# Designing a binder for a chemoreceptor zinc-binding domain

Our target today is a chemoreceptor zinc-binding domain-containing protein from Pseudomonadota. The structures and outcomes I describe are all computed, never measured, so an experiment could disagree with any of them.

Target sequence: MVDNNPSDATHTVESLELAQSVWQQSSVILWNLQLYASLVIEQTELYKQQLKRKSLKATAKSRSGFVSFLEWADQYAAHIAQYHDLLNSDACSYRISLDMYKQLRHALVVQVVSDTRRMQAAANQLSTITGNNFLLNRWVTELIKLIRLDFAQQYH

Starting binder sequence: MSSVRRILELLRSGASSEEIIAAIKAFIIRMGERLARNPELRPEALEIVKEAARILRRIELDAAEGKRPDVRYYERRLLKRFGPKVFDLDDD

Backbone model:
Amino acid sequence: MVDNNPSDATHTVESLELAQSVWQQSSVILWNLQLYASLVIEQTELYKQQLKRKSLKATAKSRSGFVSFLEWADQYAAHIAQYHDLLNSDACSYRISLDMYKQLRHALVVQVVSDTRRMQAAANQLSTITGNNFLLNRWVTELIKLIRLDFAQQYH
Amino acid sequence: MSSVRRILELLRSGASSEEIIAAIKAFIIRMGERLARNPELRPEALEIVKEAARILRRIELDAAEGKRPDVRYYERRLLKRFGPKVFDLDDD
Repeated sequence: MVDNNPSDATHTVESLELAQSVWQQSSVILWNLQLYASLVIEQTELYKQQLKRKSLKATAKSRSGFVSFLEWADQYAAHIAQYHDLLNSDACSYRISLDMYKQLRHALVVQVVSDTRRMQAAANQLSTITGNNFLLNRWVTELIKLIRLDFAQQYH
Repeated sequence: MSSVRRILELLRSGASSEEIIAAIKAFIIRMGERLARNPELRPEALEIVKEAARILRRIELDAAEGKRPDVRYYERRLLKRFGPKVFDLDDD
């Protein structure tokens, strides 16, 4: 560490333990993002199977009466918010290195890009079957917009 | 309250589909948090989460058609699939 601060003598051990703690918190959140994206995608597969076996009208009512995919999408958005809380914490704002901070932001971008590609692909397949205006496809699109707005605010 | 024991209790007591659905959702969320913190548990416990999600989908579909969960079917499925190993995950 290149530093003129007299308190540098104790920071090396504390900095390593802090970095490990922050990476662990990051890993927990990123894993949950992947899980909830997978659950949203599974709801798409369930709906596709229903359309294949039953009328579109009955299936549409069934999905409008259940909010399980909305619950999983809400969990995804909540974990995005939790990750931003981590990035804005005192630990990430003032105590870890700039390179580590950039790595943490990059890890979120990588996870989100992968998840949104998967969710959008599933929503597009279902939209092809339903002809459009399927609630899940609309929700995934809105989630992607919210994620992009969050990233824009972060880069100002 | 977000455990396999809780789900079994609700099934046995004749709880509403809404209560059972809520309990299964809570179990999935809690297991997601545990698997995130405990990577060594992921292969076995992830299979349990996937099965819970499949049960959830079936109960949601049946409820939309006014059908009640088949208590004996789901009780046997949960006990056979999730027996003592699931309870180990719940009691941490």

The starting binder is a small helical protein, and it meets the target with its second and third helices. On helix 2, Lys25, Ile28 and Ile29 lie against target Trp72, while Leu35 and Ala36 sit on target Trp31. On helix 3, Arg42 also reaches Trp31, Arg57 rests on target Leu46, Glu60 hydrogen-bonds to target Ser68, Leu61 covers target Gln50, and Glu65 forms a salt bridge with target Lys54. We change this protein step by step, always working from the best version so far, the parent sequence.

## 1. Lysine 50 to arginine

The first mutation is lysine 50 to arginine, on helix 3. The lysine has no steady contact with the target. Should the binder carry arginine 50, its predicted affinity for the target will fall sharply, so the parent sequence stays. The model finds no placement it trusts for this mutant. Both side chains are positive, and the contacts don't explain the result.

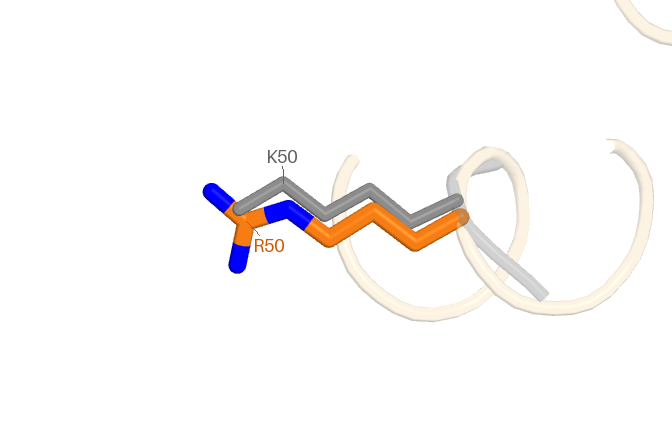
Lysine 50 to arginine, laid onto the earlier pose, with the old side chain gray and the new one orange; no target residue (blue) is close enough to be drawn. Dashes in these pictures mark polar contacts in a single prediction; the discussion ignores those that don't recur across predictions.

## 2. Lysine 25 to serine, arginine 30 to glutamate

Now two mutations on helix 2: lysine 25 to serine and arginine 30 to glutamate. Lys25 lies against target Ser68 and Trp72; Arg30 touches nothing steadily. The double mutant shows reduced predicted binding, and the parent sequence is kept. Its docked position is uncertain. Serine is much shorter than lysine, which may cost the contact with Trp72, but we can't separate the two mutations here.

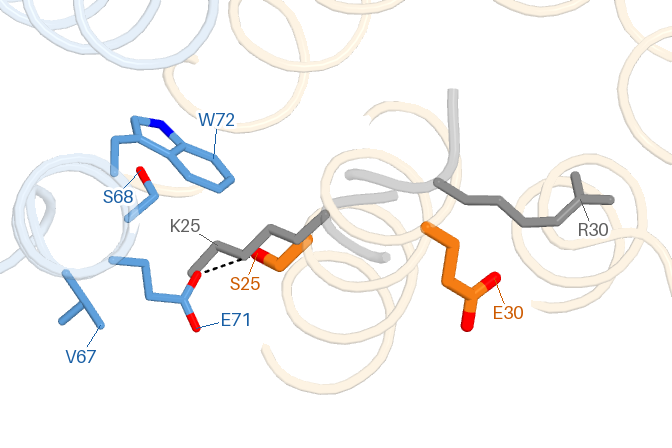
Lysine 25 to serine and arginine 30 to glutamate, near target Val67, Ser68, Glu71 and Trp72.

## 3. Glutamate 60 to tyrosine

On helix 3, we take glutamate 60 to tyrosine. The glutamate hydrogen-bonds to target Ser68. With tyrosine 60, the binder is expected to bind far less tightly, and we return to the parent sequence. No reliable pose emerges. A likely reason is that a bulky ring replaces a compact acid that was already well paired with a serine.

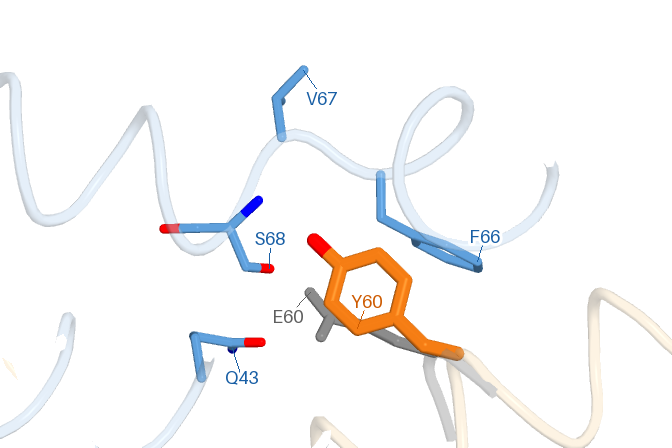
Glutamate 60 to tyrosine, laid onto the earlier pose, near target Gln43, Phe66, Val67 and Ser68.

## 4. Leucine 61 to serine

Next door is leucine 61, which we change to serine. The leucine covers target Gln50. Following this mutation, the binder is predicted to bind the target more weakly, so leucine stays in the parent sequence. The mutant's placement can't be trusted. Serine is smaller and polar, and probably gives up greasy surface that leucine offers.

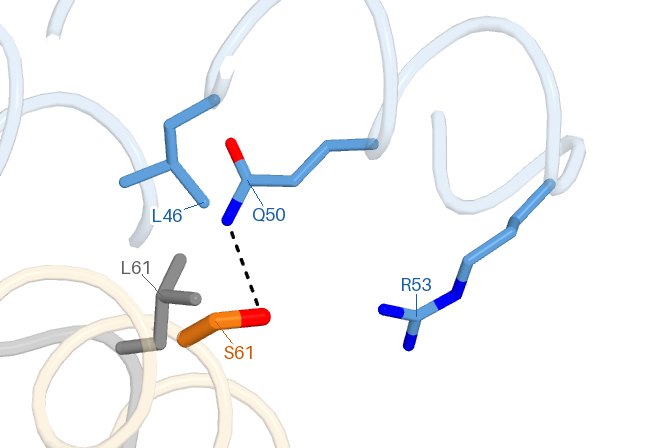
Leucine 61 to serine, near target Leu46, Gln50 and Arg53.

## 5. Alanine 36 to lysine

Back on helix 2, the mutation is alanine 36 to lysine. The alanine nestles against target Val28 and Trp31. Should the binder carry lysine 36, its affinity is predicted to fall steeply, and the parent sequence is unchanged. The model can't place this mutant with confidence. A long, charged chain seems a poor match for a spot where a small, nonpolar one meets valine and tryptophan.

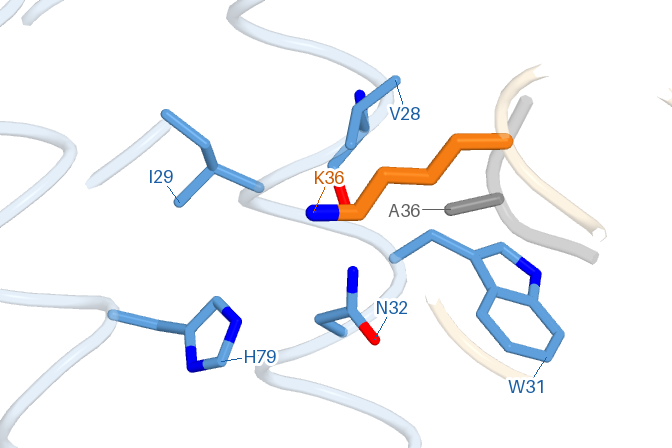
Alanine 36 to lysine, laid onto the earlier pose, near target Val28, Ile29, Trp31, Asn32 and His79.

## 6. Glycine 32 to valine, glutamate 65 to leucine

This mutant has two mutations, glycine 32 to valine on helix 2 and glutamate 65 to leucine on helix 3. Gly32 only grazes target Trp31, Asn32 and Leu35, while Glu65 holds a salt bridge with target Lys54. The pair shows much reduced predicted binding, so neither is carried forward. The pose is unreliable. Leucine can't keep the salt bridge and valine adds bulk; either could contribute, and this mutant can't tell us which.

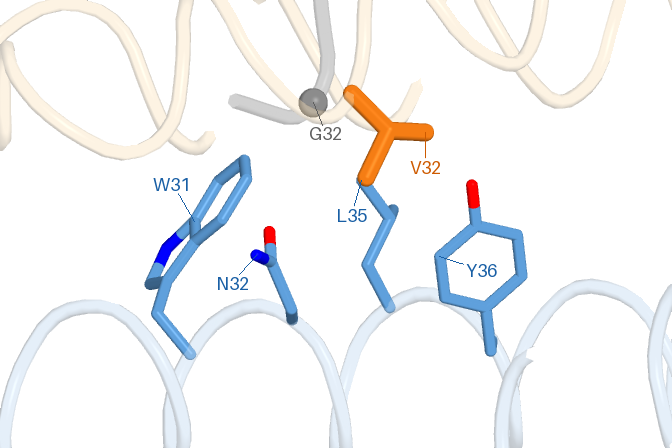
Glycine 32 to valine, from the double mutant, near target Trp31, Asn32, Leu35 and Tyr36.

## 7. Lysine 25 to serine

══════════

# What the task requires:
Word for word, retype the lines in the entries above that run from the one with "## 1. Lysine 50 to arginine" through the one with "## 3. Glutamate 60 to tyrosine". Both ends count; pictures do not.

# Exercise answer:
## 1. Lysine 50 to arginine

The first mutation is lysine 50 to arginine, on helix 3. The lysine has no steady contact with the target. Should the binder carry arginine 50, its predicted affinity for the target will fall sharply, so the parent sequence stays. The model finds no placement it trusts for this mutant. Both side chains are positive, and the contacts don't explain the result.

Lysine 50 to arginine, laid onto the earlier pose, with the old side chain gray and the new one orange; no target residue (blue) is close enough to be drawn. Dashes in these pictures mark polar contacts in a single prediction; the discussion ignores those that don't recur across predictions.

## 2. Lysine 25 to serine, arginine 30 to glutamate

Now two mutations on helix 2: lysine 25 to serine and arginine 30 to glutamate. Lys25 lies against target Ser68 and Trp72; Arg30 touches nothing steadily. The double mutant shows reduced predicted binding, and the parent sequence is kept. Its docked position is uncertain. Serine is much shorter than lysine, which may cost the contact with Trp72, but we can't separate the two mutations here.

Lysine 25 to serine and arginine 30 to glutamate, near target Val67, Ser68, Glu71 and Trp72.

## 3. Glutamate 60 to tyrosine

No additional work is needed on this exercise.